Exercise therapy (ET) is shown to improve toxicity and surrogates of survival for patients receiving chemotherapy. Current National Comprehensive Cancer Network (NCCN) guidelines lack recommendations for concurrent radiation therapy (RT) and ET.
To determine the impact of concurrent ET+RT with respect to (1) acceptability, feasibility, safety; and (2) to demonstrate how incorporating ET in cancer treatment can enhance patient reported outcomes (PROs) and physical function-defined as strength or exercise capacity.

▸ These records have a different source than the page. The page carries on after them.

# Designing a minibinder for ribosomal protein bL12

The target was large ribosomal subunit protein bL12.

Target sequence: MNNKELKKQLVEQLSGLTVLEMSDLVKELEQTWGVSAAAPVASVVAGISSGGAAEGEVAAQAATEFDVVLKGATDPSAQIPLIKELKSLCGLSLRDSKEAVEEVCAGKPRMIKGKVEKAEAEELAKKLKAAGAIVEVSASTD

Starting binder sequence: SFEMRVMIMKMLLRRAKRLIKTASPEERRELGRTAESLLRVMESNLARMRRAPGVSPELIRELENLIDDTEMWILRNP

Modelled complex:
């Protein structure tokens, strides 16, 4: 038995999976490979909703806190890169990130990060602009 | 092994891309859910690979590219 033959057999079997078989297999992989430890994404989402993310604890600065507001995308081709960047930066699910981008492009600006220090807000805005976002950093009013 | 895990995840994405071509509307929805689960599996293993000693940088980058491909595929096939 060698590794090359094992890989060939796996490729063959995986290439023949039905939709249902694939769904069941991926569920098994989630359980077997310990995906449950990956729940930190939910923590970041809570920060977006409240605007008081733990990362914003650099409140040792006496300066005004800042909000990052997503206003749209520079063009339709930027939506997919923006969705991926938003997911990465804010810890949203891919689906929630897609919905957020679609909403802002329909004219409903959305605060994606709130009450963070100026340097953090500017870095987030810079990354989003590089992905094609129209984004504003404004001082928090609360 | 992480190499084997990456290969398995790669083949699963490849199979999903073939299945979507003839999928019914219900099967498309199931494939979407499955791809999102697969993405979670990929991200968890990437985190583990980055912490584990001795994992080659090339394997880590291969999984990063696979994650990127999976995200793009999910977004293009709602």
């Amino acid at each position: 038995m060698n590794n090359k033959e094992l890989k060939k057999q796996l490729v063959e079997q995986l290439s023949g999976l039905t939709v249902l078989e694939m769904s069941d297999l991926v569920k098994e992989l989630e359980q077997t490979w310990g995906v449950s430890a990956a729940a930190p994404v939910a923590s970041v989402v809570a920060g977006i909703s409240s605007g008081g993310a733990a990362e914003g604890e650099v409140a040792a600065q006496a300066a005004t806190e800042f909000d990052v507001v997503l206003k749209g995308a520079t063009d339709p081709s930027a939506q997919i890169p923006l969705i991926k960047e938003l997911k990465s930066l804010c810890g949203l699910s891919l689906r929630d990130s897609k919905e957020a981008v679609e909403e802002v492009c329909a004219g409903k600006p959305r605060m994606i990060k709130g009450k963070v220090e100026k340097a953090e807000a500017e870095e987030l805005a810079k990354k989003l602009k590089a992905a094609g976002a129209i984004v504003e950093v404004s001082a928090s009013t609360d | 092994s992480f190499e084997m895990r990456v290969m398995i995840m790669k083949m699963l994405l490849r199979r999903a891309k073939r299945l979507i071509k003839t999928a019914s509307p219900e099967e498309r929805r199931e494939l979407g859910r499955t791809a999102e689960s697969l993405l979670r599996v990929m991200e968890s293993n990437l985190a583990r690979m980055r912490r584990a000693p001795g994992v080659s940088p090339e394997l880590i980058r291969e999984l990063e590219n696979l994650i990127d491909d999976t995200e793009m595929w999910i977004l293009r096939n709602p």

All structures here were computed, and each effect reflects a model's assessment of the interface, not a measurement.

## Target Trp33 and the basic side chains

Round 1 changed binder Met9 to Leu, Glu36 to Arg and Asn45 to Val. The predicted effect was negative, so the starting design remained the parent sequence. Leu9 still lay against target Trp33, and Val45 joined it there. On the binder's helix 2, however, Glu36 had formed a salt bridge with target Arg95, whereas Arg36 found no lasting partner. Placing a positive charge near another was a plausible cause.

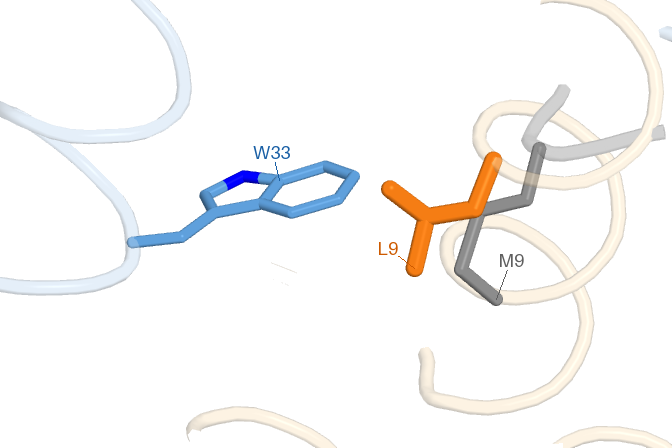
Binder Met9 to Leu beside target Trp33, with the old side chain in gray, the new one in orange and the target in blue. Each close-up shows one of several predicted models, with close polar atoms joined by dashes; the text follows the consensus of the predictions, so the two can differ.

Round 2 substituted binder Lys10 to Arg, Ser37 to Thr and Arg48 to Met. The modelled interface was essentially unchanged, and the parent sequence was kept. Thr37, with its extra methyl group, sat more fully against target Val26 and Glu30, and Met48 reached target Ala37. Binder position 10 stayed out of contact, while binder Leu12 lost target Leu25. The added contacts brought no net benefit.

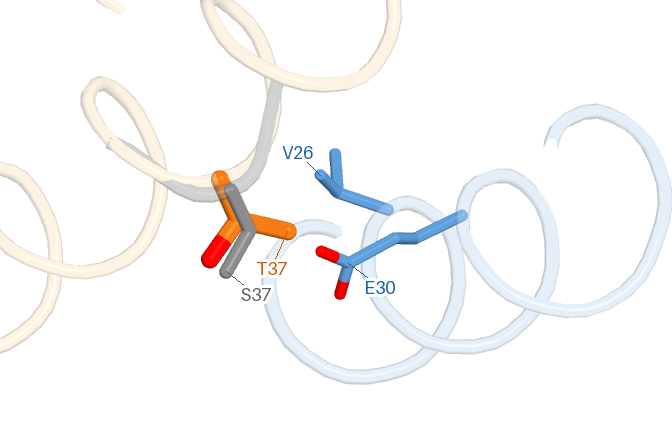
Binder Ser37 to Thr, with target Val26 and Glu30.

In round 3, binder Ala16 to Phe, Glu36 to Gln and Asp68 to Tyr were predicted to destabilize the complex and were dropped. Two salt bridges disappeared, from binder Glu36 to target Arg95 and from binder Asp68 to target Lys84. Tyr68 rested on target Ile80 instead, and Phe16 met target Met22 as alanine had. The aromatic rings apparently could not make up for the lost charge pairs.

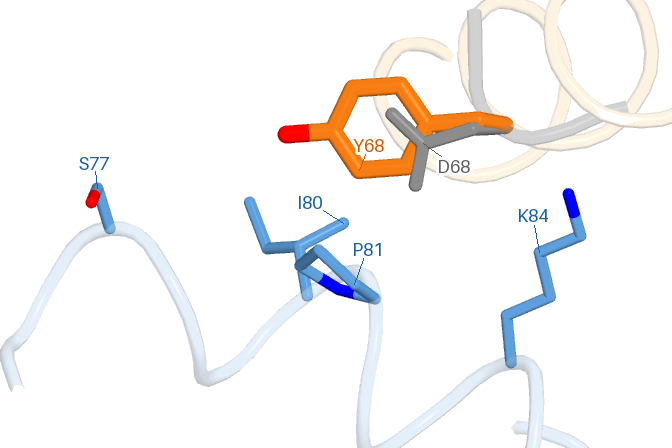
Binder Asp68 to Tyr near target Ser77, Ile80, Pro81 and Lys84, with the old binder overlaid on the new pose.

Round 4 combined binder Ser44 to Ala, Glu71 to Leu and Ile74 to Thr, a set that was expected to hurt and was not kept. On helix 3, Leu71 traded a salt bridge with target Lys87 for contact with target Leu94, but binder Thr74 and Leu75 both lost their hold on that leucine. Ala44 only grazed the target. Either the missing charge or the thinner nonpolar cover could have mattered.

A PICOS/PRISMA selection protocol was used to search PubMed, Cumulative Index of Nursing and Allied Health Literature (CINAHL), and Cochrane Review for prospective randomized controlled trials evaluating concurrent ET+RT, including >10 patients and with one or more study arms. Acceptability, feasibility, and safety rates were calculated. PROs were assessed with study-specific metrics. Physical function was defined as improvements in strength or range of motion. Statistically significant improvement was defined by p<0.05.
26 of 693 screened studies included 1,574 patients (834 receiving exercise, 740 controls) with localized breast (65.8% of patients), prostate (28.8%), head and neck cancers (2.7%), and spinal metastases (2.7%) were assessed. Objective 1. Among 3,081 patients approached for ET, 1,864 (60.5%) accepted the treatment; of those, 1,574 patients (84.4%) completed the trials. Objective 2. Statistical improvements were noted in these PROs: QOL (12/13 studies), fatigue (14/16 studies), mood (9/10), and anxiety (7/8). Physical function improved statically in 16/16 studies.
Combination ET+RT is safe and well-tolerated with improvements in PROs and physical function. Additional studies are needed in patients with metastatic cancers, to assess survival, and to compare effectiveness of different exercise regimens.